Sanfelice[183] beobachtete in der Zunge von Rindern und Schafen fast regelmässig Sarkosporidien. Schon bei 15–20facher Vergrösserung sind die Sarkosporidienschläuche in den quergestreiften Muskeln als kleine weissliche Stellen, die in ihrer Mitte dicker als an den Enden sind, zu erkennen. Reisst man einen der Schläuche entzwei, so sieht man die isolirten Parasiten, welche eine eiförmige oder sichelförmige Gestalt besitzen und an dem einen Ende dicker als dem anderen sind. Der Körper dieser Parasiten erscheint aus zwei das Licht verschieden brechenden Substanzen zusammengesetzt. Die entwickelteren Schläuche besitzen eine sehr feine, in ihrer ganzen Ausdehnung strukturlose Membran und einen Inhalt von sichelförmigen Körpern in verschiedenen Entwickelungsstadien. Stets werden die Schläuche von den Muskelfasern umhüllt. Nach Sanfelice ist das früheste Entwickelungsstadium eine protoplasmatische, schwach gefärbte Masse, die in ihrem Innern stärker gefärbte, aber nicht genau abgegrenzte Stellen aufweist. Dieser protoplasmatische Körper unterscheidet sich durch seine Färbung deutlich von der Muskelfaser. Von den Kernen des Sarkolemmaschlauches sind diese Körper durch die Grösse, geringeres Färbvermögen und durch das Vorkommen von mehreren Kernen im Innern unterschieden. Ist die Entwickelung des Schlauches etwas weiter vorgeschritten, dann erscheint die protoplasmatische Masse grösser, die Keime vermehren sich bis das volle Entwickelungsstadium des Schlauches erreicht ist und die Kerne sich erst in eiförmige und dann in sichelförmige Körper umgewandelt haben.

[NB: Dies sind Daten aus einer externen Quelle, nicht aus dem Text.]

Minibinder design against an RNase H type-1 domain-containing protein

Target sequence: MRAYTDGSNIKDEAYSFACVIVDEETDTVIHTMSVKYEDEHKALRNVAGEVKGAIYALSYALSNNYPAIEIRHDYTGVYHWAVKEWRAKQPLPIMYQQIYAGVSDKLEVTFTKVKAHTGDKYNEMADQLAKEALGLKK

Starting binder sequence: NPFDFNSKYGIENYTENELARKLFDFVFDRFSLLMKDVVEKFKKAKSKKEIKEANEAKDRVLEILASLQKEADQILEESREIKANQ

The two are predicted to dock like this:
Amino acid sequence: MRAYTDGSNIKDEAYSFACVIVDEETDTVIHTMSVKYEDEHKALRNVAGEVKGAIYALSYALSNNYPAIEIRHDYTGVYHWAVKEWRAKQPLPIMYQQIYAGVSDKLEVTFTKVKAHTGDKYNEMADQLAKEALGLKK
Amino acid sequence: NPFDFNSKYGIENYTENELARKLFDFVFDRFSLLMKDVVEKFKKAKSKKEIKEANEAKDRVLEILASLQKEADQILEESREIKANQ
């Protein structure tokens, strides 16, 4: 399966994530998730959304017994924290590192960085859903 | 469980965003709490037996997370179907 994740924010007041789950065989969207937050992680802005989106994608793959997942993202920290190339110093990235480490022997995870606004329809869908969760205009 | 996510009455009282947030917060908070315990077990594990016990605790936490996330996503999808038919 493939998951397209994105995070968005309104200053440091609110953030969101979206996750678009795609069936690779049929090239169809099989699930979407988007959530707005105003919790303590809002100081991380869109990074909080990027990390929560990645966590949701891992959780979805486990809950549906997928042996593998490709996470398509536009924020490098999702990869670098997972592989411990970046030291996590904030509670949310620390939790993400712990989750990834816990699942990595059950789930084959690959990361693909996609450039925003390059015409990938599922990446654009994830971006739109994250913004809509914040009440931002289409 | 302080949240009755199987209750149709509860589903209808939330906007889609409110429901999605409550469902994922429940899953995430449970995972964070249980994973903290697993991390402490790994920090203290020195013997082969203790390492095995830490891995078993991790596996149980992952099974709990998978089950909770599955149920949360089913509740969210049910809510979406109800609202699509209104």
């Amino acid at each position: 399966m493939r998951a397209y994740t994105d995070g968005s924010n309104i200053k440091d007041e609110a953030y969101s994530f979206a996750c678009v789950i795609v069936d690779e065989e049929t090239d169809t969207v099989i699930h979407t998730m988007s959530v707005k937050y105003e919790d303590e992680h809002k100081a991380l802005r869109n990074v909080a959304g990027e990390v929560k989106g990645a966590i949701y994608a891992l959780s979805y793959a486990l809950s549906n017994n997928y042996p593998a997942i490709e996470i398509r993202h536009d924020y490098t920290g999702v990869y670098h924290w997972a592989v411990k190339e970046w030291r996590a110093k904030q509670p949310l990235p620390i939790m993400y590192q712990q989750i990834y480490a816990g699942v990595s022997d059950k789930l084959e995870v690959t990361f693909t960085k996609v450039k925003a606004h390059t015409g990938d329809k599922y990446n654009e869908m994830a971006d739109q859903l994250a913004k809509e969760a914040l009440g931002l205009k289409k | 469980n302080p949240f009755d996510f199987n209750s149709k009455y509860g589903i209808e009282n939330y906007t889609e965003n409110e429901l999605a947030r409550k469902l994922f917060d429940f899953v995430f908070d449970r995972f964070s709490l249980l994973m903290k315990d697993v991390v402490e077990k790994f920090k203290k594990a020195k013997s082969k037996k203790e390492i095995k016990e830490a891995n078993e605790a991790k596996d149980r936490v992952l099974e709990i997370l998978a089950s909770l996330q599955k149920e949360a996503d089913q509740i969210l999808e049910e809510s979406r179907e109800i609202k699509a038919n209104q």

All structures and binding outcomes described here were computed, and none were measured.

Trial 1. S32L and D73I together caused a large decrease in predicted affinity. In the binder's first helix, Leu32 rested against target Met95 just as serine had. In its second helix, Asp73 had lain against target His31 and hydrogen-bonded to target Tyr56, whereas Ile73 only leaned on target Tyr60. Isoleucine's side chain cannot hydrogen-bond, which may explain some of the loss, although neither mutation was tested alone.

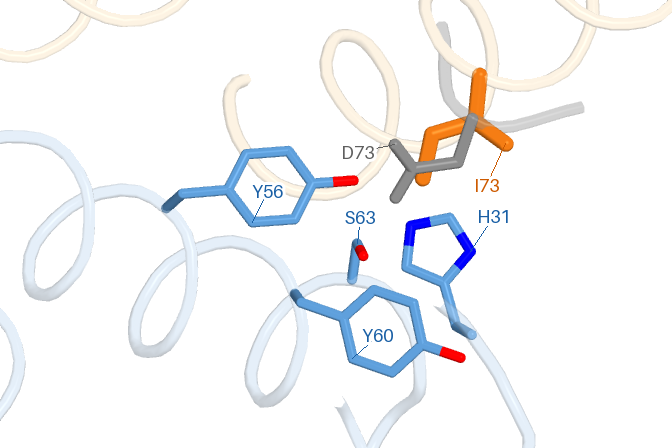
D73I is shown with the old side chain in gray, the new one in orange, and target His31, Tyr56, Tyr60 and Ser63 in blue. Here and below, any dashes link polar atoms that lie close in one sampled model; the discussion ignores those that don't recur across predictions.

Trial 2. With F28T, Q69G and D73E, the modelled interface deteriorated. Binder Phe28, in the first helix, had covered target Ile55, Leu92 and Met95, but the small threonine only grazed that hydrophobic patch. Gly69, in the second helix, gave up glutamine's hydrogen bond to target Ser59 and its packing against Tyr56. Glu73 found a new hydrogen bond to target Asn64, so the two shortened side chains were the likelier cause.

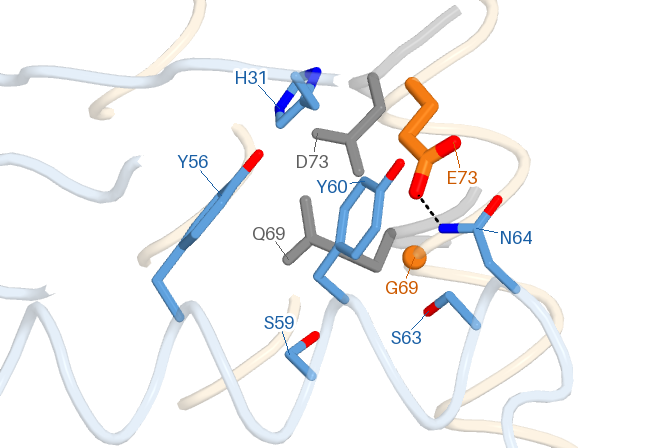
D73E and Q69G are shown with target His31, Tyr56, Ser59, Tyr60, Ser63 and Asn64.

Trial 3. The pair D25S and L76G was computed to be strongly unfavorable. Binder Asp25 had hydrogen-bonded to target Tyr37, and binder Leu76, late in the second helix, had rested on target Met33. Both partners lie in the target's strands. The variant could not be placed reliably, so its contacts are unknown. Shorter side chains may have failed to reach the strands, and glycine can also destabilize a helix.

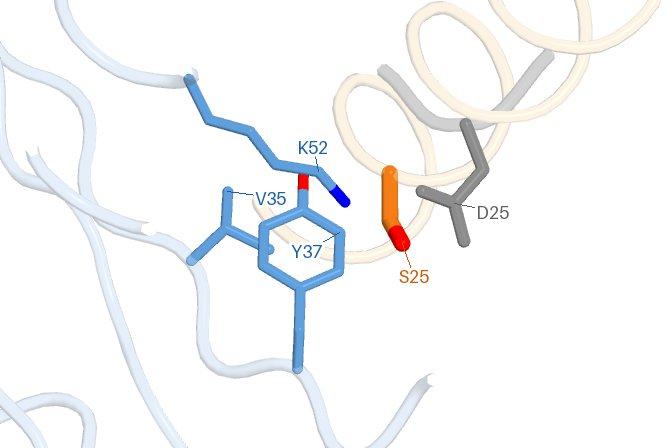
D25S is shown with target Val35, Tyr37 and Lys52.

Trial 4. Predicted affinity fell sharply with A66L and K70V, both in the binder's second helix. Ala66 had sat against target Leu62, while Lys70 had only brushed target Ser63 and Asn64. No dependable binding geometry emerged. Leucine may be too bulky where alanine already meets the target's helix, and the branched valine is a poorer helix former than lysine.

Nach weiteren Beobachtungen kommen die Sarkosporidienschläuche in der Zunge, besonders in den hinteren, der Rachenhöhle anliegenden Abschnitten und ferner am häufigsten bei Weidethieren vor. Sehr oft war an den betreffenden Zungen gleichzeitig beginnende Aktinomykose vorhanden.
Sarkosporidien bei Schafen und Ziegen.
Figur 22.
Balbiania gigantea
in der Schlundwand
des Schafes.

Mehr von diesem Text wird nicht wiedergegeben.